As of the 2023–24 school year, the school had an enrollment of 285 students and 21.0 classroom teachers (on an FTE basis), for a student–teacher ratio of 13.6:1. There were 7 students (2.5% of enrollment) eligible for free lunch and 3 (1.1% of students) eligible for reduced-cost lunch.

==Awards, recognition and rankings==
The school was one of 11 in the state to be recognized in 2014 by the United States Department of Education's National Blue Ribbon Schools Program. In 2024, the school was one of 11 schools in the state recognized by the National Blue Ribbon Schools Program as an Exemplary High Performing School.

In its listing of "America's Best High Schools 2016", the school was ranked 31st out of 500 best high schools in the country; it was ranked 11th among all high schools in New Jersey.

Schooldigger.com ranked the school as one of 16 schools tied for first out of 381 public high schools statewide in its 2011 rankings (an increase of 256 positions from the 2010 ranking), which were based on the combined percentage of students classified as proficient or above proficient on the language arts literacy (100.0%) and mathematics (100.0%) components of the High School Proficiency Assessment (HSPA).

Woodbridge Academy was ranked 9th among the best schools in New Jersey by U.S. News & World Report.

==Curriculum==
The major subjects of studies for four years are the following:
- English: World Literature*, US Literature I*, AP English Language and Composition*, AP English Literature and Composition*
- Mathematics: Geometry*, Algebra II*, Pre-Calculus*, Statistics, AP Calculus**
- Sciences: Biology*, Chemistry*, Physics*, AP Environmental Science
- Social Science: World History*, US History I*, AP US History*, Sociology*, Economics*
- Health and Physical Education: All four years*
- World Language: Spanish I*, Spanish II*, Spanish III*, Spanish IV**, AP Spanish**
- Rutgers SHP Courses: Introduction to Allied Health*, Dynamics of Health Care In Society*, Medical Terminology*, Anatomy and Physiology I & II*
- PLTW (Project Lead The Way) Courses: Principles of Biomedical Sciences*, Medical Interventions*, Biomedical Innovations*

- * Required Courses

- ** Must be selected to take course

==Athletics==
The Woodbridge Academy Hornets compete in the Greater Middlesex Conference, which operates under the supervision of the New Jersey State Interscholastic Athletic Association (NJSIAA).
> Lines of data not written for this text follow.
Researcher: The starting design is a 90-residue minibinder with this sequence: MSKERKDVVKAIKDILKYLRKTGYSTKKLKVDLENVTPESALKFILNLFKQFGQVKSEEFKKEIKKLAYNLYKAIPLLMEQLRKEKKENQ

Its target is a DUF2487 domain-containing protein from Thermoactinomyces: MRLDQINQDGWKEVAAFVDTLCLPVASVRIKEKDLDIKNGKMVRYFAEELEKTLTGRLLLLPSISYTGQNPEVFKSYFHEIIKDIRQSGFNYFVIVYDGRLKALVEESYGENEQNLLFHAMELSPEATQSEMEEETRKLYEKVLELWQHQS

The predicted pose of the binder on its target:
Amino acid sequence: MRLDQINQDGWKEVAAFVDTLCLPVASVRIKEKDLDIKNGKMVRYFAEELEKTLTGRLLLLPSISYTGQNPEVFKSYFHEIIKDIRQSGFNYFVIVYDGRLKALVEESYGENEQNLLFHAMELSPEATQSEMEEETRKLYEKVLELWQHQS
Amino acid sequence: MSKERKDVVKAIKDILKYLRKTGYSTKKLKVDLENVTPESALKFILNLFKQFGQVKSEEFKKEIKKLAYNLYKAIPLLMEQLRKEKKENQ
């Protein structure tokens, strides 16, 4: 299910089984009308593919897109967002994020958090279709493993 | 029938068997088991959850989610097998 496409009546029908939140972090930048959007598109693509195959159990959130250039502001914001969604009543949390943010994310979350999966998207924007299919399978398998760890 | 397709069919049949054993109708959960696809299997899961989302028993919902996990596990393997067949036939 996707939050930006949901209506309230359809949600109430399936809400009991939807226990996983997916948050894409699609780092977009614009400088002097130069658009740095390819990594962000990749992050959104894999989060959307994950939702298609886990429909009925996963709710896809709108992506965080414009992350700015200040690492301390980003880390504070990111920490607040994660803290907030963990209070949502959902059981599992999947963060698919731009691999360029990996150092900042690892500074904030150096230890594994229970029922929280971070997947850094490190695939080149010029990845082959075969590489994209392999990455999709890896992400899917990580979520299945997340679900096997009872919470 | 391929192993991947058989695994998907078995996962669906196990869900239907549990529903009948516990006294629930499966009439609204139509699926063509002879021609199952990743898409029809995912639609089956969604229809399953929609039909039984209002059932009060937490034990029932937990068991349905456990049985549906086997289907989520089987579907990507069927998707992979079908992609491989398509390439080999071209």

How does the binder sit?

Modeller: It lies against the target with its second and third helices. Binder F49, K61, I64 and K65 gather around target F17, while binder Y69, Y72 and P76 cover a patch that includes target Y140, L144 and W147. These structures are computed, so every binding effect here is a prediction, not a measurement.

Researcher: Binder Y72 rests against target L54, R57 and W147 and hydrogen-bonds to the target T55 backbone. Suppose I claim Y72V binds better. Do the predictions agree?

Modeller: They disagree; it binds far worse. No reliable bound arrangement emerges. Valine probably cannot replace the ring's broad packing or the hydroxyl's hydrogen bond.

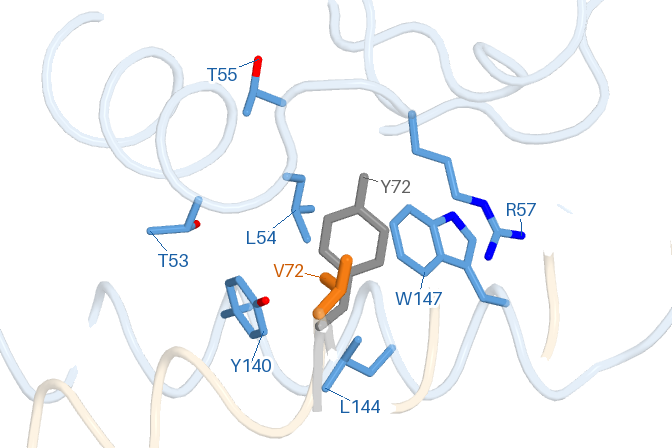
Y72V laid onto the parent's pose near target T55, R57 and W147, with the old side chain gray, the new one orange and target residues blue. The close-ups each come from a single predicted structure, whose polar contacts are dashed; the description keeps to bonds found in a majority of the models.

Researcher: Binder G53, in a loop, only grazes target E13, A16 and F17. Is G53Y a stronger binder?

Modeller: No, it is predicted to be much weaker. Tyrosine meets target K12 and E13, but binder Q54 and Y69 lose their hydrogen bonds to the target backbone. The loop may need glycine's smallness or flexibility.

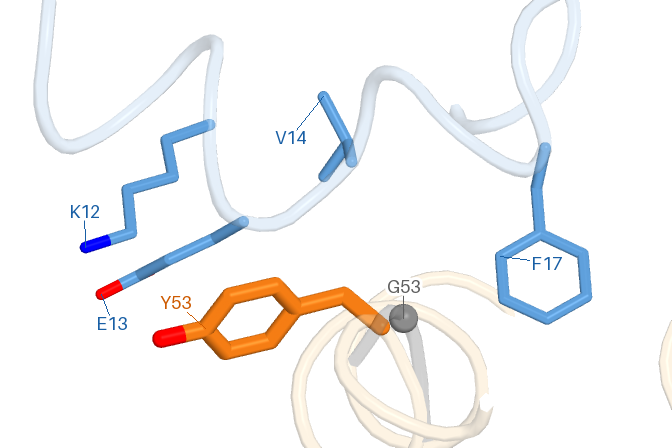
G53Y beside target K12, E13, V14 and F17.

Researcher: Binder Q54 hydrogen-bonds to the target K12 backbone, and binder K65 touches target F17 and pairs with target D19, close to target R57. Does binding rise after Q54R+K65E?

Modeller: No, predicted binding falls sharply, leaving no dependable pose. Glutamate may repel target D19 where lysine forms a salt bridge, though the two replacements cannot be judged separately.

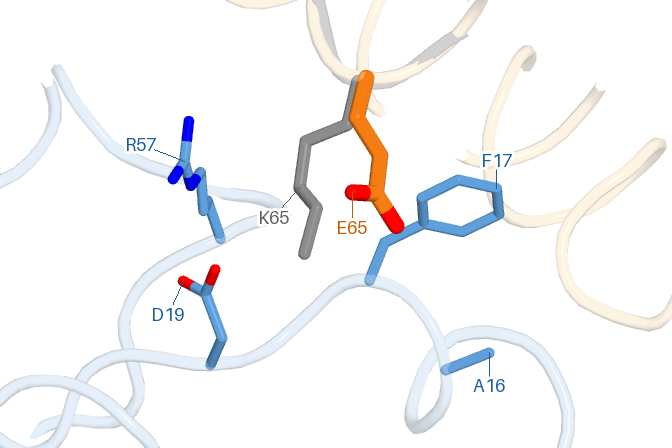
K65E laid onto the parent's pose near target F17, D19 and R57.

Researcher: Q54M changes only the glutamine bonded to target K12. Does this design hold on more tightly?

With 206 students in grades 10-12, the school was classified by the NJSIAA for the 2019–20 school year as Group I for most athletic competition purposes, which included schools with an enrollment of 75 to 476 students in that grade range.
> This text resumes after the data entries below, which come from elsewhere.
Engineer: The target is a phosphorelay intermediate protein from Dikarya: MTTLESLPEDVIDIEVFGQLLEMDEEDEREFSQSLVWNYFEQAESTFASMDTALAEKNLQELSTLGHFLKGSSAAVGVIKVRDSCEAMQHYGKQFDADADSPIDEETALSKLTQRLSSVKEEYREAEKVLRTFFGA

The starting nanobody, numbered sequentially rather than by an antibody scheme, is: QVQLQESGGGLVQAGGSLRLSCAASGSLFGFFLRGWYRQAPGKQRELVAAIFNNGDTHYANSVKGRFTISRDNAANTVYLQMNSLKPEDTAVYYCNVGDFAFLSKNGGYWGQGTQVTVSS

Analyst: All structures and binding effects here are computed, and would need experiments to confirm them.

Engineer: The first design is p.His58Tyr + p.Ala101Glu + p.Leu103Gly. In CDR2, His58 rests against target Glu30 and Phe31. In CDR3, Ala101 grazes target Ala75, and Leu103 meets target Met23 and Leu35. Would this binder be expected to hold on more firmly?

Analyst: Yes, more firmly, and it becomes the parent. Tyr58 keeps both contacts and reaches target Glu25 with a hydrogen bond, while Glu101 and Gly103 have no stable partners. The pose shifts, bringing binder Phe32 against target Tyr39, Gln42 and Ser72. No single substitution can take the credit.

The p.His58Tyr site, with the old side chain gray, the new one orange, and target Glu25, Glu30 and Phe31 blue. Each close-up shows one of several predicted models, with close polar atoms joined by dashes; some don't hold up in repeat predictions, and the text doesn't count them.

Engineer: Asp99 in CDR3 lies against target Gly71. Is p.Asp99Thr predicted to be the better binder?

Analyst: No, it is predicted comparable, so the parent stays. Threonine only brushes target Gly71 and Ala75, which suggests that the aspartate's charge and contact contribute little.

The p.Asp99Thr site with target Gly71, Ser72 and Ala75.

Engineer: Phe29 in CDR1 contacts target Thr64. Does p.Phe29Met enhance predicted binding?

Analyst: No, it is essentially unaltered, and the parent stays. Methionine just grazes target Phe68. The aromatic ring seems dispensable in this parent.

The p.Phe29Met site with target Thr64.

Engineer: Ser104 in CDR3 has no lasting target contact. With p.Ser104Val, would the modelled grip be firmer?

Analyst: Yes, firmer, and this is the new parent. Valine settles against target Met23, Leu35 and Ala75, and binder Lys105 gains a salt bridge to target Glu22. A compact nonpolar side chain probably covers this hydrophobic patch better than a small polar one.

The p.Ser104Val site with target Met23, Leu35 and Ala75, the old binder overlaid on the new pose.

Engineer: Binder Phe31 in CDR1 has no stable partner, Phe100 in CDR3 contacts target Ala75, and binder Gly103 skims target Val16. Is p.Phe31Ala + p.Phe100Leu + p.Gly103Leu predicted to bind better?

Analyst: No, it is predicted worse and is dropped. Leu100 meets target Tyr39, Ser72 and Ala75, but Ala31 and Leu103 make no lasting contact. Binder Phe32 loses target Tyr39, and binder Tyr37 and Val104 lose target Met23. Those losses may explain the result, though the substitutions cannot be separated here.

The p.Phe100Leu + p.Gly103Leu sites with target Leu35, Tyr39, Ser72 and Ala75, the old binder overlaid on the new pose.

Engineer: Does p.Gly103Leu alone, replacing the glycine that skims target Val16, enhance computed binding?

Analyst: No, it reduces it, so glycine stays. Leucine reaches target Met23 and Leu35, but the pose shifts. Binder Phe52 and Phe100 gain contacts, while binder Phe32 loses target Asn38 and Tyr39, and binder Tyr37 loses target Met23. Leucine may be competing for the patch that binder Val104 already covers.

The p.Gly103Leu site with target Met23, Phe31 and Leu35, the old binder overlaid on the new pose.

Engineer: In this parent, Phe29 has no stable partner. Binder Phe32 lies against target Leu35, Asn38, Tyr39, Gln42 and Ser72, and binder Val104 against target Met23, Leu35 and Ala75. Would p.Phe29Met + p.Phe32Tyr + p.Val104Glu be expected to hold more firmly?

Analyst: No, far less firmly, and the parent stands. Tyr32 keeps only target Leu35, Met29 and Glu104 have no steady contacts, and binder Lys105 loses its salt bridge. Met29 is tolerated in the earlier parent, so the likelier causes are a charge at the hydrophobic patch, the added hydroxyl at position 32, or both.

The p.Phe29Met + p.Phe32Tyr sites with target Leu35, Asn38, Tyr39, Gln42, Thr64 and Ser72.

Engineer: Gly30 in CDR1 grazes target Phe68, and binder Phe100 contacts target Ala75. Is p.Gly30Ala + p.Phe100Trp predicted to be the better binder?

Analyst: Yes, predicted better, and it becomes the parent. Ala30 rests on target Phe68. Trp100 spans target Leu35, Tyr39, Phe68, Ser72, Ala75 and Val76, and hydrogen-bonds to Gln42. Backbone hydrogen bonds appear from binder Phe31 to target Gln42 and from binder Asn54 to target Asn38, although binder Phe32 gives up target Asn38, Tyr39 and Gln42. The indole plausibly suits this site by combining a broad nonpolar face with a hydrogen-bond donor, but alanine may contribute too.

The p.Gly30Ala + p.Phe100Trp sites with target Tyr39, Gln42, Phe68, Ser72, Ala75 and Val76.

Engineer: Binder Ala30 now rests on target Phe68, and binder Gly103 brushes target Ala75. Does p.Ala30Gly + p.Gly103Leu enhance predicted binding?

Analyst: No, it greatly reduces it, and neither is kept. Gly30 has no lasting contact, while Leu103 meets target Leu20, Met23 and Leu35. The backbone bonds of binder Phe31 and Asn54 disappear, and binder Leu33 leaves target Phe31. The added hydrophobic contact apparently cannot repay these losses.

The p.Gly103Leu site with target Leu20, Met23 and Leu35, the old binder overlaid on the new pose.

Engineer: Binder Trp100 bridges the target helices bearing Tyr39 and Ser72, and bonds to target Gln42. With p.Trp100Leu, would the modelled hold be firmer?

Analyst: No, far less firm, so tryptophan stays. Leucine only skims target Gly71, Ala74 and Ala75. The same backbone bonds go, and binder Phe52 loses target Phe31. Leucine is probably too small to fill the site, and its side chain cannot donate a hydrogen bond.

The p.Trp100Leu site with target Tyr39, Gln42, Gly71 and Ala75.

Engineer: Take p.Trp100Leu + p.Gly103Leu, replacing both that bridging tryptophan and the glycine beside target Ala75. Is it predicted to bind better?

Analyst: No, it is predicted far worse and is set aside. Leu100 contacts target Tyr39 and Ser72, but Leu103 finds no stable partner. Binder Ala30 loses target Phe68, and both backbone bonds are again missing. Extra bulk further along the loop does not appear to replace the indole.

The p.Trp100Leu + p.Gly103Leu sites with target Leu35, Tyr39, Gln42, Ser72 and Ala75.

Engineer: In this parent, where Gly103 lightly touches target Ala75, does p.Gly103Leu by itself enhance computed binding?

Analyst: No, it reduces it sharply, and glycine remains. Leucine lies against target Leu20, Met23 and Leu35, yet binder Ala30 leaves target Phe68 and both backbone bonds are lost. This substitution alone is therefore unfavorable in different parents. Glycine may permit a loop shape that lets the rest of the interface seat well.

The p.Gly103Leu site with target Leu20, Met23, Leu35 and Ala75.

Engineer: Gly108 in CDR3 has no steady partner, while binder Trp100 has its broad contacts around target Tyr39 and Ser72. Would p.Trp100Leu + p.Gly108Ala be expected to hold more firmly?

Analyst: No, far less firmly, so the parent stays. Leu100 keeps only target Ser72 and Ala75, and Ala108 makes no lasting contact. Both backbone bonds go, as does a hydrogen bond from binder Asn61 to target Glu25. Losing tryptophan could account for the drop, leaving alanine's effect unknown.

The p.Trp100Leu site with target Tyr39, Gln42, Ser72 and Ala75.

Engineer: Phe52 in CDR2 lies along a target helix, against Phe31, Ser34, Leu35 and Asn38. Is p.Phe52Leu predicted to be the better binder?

==Extracurricular activities==
Due to the Academy's small size, clubs in school are generally limited, though some are more active than others.
A list of clubs include:
- Key Club
- Amnesty International Chapter
- HOSA
- Interact Club
- Ethics/Debate Club
- Music Club
- Newspaper Club
- Sports Club
- Dance Club
- Yearbook Club
- Art Club
- Science League
- Math League
- UNICEF
- GSA
- Junior State of America
- Model United Nations
- Drama Club
- Culture and Diversity Club

==Science League==
The school ranks consistently high on the Science League exams.

2014-2015 School Year Rankings
- Biology I Ranking: 4 out of 134
- Chemistry I Ranking: 7 out of 140
- Physics I Ranking: 13 out of 108

2011-2012 School Year Rankings
- Biology Ranking: 10 out of 143
- Chemistry Ranking: 19 out of 143
- Physics Ranking: 21 out of 143

==Administration==
The school's principal is Robert Fuller. His administration team includes the assistant principal.